我曾多次想過,如果我身處 奥古斯丁 的境地,我的反應會是什麼。也許在某種程度上他是對的。我不只是為他辯解,但更有可能的是,他會相信那些永遠在他身邊,無論好壞的人,而不是那些在他已經擁有一切時才出現在他生命中的人。尤其是當其中之一是他的親生母親時。
但不可原諒的是,他甚至沒有給我一點點懷疑的餘地。在 奥古斯丁 出現在我的生活中之前,我從未有過任何人,當他出現在我的生活中時,他成了我的世界,當我嫁給他時,我們發誓要永遠在一起。我以為他會是我的依靠,我可以依靠的人。
天啊,我錯得有多離譜。我嫁給這個懦夫,真是對不起我自己。他最起碼也應該在下結論之前調查一下此事。即使不是那樣,他也可以像正常人一樣和我離婚。但 奥古斯丁 De Luca 絕不正常,他是一個混蛋精神病患者。
現在他竟然敢說他很抱歉,就好像他犯了從兩歲孩子那裡搶走巧克力的罪行一樣。他問我,為了得到我的原諒,他需要做什麼。我要怎麼回答呢?他所能做或所能說的一切,都永遠不會讓我原諒他。現在我唯一想要的,就是離開他。擺脫他,永遠不再見到他那令人厭惡的臉。

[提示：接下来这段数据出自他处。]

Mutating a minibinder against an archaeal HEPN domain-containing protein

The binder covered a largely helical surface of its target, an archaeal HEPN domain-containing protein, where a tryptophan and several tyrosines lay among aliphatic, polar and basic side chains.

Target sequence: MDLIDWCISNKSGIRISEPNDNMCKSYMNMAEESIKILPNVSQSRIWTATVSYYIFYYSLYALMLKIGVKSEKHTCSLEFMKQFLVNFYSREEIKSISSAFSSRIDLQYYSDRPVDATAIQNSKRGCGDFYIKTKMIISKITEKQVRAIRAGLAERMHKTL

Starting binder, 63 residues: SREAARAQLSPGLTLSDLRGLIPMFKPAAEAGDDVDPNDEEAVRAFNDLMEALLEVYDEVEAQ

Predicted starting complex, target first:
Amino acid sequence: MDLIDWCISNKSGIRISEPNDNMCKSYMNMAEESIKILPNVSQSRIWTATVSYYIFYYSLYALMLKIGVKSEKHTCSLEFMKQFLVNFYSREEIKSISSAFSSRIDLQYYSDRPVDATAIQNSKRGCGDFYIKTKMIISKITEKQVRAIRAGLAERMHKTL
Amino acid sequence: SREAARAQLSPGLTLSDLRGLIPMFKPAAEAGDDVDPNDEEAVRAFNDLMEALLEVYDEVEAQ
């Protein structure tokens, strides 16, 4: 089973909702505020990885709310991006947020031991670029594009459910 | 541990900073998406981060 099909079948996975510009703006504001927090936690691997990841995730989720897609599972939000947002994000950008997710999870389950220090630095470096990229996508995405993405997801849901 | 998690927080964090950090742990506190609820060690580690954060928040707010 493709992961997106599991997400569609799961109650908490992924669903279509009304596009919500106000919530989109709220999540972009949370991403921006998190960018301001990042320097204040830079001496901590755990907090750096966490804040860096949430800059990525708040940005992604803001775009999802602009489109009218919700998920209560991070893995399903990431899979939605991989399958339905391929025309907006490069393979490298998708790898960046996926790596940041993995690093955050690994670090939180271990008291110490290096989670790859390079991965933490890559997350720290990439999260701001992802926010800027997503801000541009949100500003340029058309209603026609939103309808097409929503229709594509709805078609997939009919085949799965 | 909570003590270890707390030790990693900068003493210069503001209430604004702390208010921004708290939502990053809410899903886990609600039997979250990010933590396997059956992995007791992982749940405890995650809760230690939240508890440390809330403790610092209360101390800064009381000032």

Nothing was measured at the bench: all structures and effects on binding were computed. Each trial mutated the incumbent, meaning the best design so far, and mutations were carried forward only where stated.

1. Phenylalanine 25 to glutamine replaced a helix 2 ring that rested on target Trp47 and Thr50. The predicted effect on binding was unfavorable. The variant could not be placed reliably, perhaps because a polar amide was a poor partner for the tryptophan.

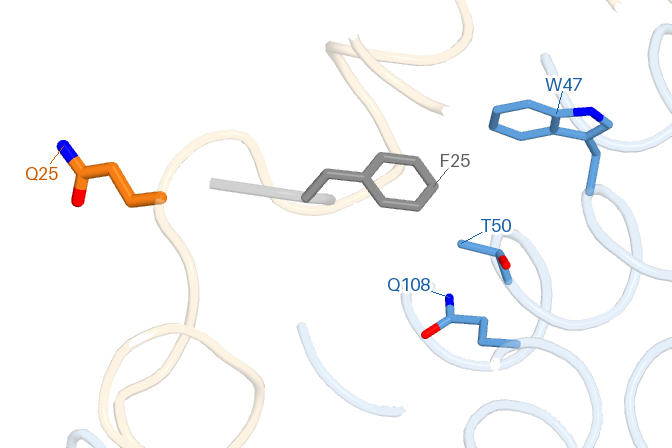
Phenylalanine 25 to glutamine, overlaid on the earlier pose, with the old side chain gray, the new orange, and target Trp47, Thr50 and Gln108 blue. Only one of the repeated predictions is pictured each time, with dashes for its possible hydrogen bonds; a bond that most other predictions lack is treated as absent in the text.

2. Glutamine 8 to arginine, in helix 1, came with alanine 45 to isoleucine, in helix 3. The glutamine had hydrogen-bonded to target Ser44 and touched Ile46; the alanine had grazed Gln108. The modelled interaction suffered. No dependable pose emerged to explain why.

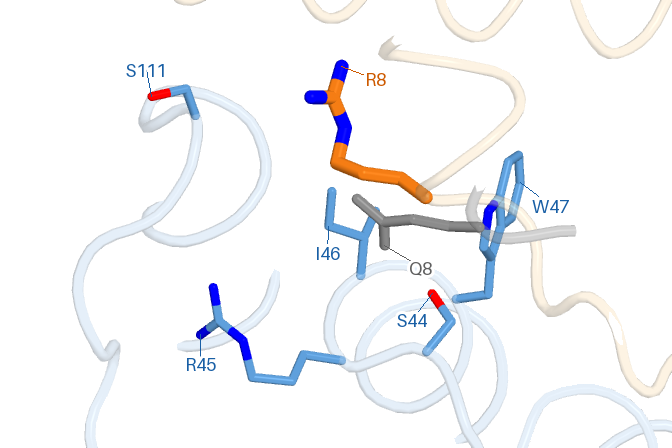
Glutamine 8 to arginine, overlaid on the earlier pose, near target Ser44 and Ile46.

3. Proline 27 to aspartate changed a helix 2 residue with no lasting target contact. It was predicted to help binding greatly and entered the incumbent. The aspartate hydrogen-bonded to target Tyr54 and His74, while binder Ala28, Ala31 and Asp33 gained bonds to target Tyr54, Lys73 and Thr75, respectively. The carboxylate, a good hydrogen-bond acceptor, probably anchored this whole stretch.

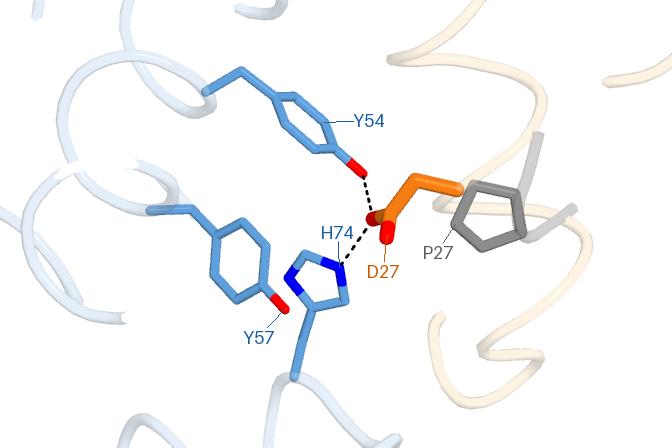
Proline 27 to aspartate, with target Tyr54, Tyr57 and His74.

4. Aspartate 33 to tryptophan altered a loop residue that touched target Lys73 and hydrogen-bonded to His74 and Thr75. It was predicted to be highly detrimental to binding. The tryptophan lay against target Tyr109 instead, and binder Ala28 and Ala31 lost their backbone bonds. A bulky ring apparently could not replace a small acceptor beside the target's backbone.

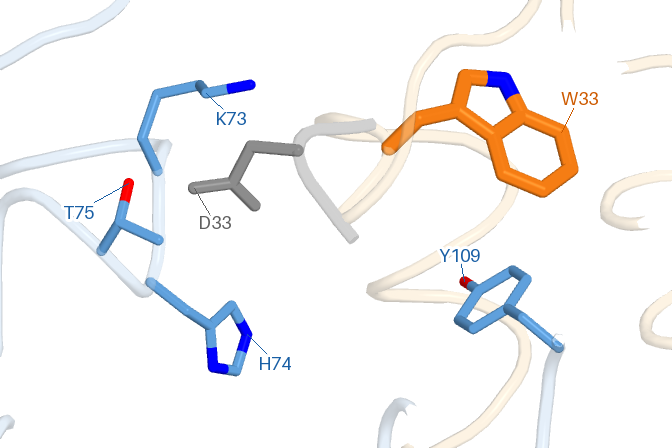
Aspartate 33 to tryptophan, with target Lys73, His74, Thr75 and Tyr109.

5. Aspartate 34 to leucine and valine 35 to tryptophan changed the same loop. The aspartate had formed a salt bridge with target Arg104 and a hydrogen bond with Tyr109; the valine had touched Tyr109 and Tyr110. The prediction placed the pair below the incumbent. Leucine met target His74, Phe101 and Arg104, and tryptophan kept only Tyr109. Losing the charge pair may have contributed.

我想要一個生活,如果不是充滿愛,至少我閉上眼睛時不必做噩夢。我不用總是回頭看,看看是否有人跟著我,我不用在睡覺前檢查五次,看看我是否正確鎖上了門。我想再次活下去。他會做任何事,對嗎?那麼我會告訴他,他需要做什麼。讓我們看看 奥古斯丁 你到底有多麼抱歉。